Excerpts from a dataset
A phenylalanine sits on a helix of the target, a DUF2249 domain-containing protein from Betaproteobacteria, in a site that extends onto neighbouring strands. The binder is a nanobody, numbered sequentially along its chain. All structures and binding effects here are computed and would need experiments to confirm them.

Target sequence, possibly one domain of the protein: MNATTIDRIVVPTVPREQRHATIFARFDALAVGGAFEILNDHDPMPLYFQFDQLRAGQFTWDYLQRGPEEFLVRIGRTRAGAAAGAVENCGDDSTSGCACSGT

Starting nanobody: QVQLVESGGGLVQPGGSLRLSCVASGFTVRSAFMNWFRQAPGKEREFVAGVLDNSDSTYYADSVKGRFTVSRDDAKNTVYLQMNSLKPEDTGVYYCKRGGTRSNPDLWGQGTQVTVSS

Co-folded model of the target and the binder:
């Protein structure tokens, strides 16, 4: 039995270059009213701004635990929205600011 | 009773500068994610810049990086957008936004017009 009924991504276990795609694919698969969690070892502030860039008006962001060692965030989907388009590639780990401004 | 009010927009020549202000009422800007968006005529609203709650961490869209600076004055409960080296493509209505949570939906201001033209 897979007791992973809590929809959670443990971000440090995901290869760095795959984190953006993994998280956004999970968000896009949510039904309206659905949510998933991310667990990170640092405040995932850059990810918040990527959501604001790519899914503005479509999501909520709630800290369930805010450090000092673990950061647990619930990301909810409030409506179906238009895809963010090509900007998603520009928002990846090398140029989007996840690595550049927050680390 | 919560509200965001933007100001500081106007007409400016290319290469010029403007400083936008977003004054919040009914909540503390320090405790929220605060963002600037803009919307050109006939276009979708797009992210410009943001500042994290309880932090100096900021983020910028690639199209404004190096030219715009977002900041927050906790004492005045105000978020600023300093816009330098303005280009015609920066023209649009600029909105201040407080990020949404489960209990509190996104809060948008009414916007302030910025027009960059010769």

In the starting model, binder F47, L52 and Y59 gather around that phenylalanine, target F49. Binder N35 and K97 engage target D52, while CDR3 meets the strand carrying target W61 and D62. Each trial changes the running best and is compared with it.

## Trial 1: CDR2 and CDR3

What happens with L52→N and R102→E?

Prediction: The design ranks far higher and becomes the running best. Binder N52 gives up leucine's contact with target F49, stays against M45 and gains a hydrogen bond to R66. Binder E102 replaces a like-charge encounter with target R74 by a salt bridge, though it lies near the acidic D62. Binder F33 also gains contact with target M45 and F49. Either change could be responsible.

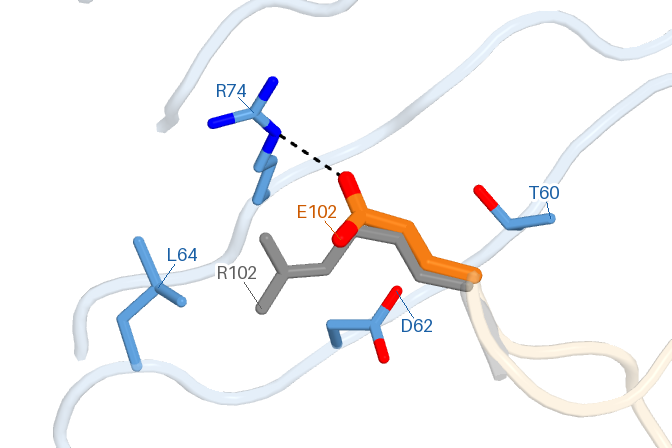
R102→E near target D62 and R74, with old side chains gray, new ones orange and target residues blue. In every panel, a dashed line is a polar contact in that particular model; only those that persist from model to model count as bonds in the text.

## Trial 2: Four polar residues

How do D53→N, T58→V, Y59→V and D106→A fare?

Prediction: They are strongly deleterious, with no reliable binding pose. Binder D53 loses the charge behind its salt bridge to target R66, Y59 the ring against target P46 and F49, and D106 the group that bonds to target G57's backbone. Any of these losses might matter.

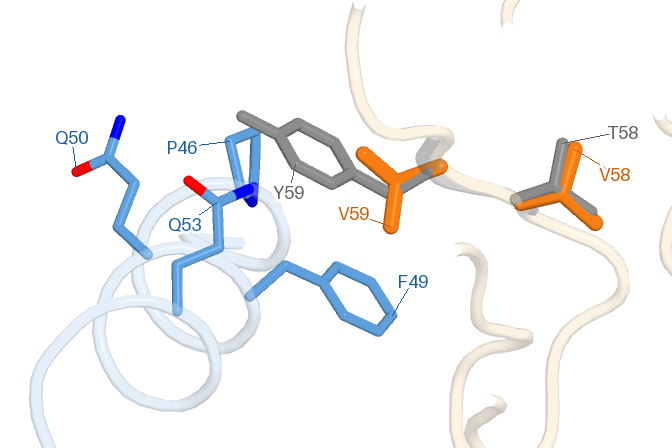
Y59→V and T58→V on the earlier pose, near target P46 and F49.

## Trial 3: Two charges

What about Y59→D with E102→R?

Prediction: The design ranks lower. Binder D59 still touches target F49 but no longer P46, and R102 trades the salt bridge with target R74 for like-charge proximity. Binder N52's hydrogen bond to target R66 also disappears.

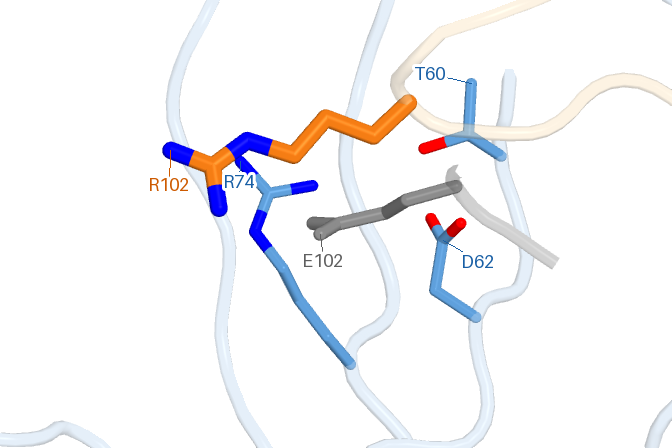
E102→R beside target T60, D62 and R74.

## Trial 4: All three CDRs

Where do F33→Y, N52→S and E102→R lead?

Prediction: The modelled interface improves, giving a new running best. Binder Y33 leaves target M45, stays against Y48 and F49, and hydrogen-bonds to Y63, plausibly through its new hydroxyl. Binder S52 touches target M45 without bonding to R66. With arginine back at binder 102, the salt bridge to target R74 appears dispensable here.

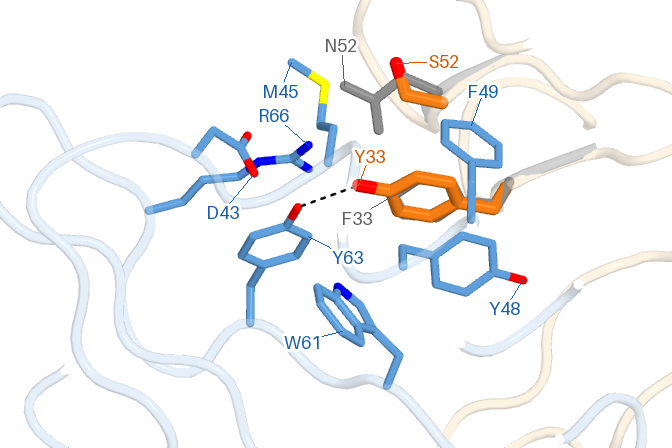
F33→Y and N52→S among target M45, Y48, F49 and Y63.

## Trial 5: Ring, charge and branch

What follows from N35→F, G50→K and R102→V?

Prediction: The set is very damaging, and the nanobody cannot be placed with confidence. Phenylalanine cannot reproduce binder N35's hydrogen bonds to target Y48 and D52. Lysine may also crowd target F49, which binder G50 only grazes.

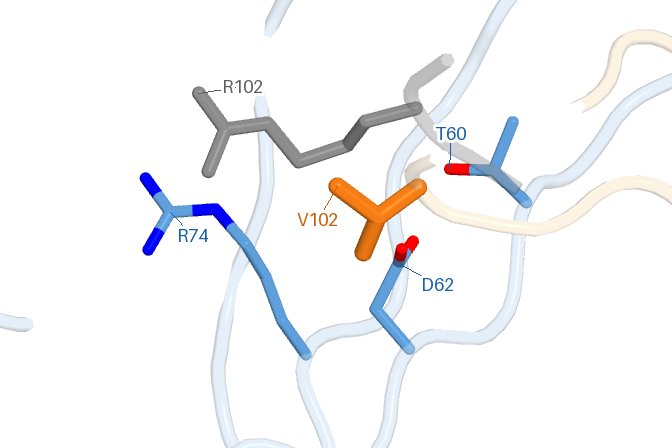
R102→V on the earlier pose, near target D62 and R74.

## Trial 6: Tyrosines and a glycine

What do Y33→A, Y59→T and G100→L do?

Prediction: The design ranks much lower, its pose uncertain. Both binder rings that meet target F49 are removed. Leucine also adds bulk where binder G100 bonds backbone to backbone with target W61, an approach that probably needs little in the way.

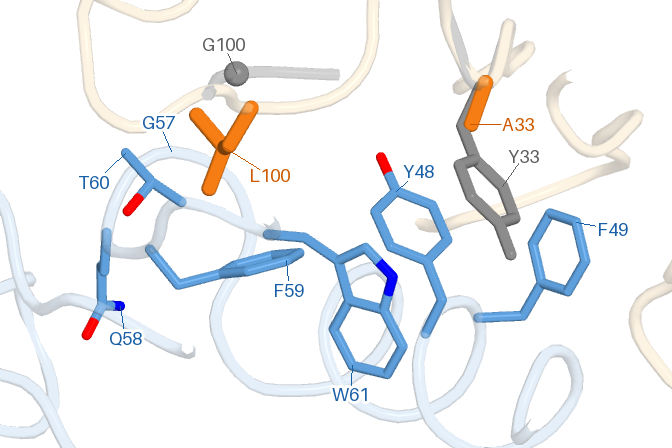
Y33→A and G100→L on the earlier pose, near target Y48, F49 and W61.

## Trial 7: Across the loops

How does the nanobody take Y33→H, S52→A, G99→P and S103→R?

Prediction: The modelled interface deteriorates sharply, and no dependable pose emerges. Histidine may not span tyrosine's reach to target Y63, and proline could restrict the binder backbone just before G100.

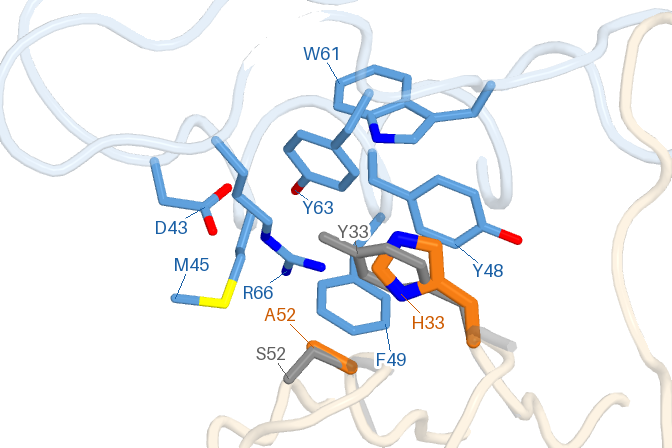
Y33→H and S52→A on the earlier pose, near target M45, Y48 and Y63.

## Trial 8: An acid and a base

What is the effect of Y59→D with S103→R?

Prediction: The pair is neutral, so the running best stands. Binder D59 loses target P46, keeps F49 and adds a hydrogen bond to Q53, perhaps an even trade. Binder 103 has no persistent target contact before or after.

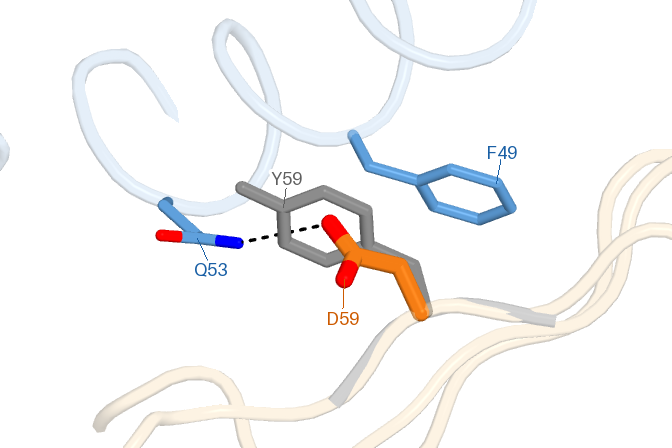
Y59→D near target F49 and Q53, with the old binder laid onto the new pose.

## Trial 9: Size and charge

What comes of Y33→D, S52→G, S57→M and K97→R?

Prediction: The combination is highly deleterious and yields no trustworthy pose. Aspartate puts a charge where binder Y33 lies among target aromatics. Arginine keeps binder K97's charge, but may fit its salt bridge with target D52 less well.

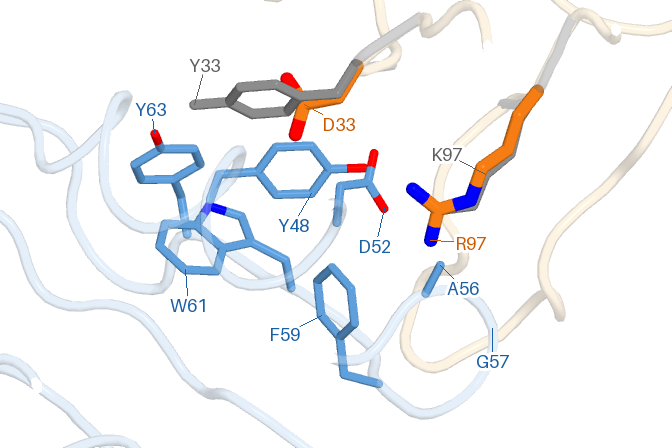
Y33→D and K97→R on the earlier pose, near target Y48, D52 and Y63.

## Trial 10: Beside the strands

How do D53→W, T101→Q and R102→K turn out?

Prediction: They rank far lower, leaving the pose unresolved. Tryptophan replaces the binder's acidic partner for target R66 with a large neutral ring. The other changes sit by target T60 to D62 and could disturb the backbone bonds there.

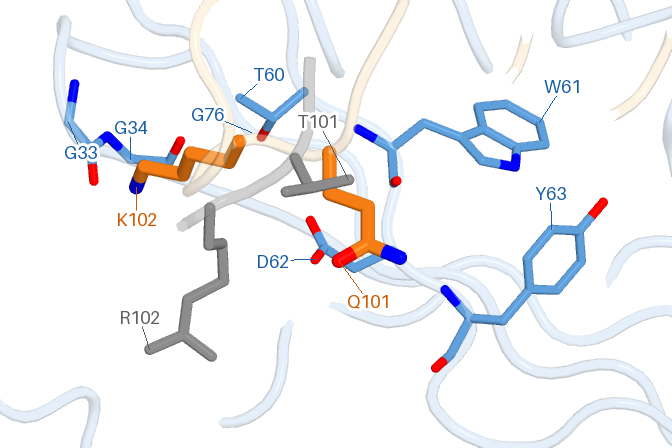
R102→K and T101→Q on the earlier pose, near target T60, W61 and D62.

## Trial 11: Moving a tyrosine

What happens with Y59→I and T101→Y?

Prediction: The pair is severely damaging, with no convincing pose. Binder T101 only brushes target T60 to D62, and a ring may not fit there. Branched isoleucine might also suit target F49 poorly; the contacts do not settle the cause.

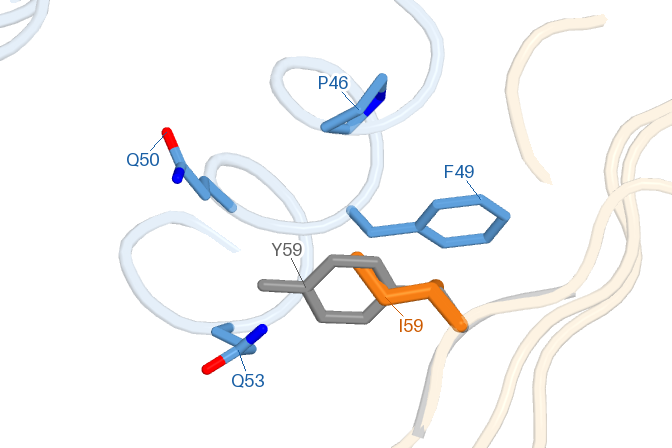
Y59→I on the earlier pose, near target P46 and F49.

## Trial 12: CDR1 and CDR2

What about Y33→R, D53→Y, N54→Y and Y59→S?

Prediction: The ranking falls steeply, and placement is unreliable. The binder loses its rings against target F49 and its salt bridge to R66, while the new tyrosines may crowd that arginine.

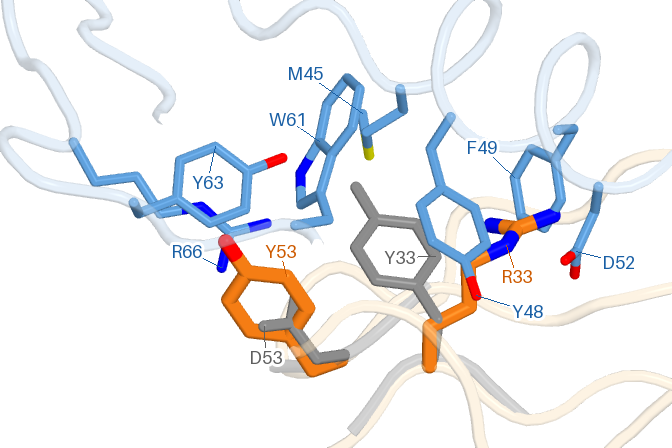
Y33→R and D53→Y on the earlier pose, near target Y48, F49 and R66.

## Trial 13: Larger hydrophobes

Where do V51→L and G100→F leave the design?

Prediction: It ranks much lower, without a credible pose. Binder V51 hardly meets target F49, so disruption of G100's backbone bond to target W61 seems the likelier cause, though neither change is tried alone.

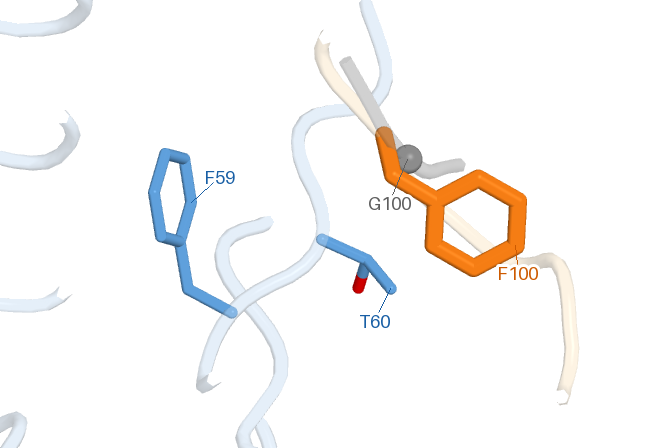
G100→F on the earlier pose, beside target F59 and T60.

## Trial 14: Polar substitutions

(HOW TO COMPLETE THIS TASK)
Above are the records; copy exactly the lines from the one with "Prediction: The set" through the one with "What is the effect of Y59→D with S103→R?", including both, and nothing more. Leave out pictures.

(ANSWER TO THIS EXERCISE)
Prediction: The set is very damaging, and the nanobody cannot be placed with confidence. Phenylalanine cannot reproduce binder N35's hydrogen bonds to target Y48 and D52. Lysine may also crowd target F49, which binder G50 only grazes.

R102→V on the earlier pose, near target D62 and R74.

## Trial 6: Tyrosines and a glycine

What do Y33→A, Y59→T and G100→L do?

Prediction: The design ranks much lower, its pose uncertain. Both binder rings that meet target F49 are removed. Leucine also adds bulk where binder G100 bonds backbone to backbone with target W61, an approach that probably needs little in the way.

Y33→A and G100→L on the earlier pose, near target Y48, F49 and W61.

## Trial 7: Across the loops

How does the nanobody take Y33→H, S52→A, G99→P and S103→R?

Prediction: The modelled interface deteriorates sharply, and no dependable pose emerges. Histidine may not span tyrosine's reach to target Y63, and proline could restrict the binder backbone just before G100.

Y33→H and S52→A on the earlier pose, near target M45, Y48 and Y63.

## Trial 8: An acid and a base

What is the effect of Y59→D with S103→R?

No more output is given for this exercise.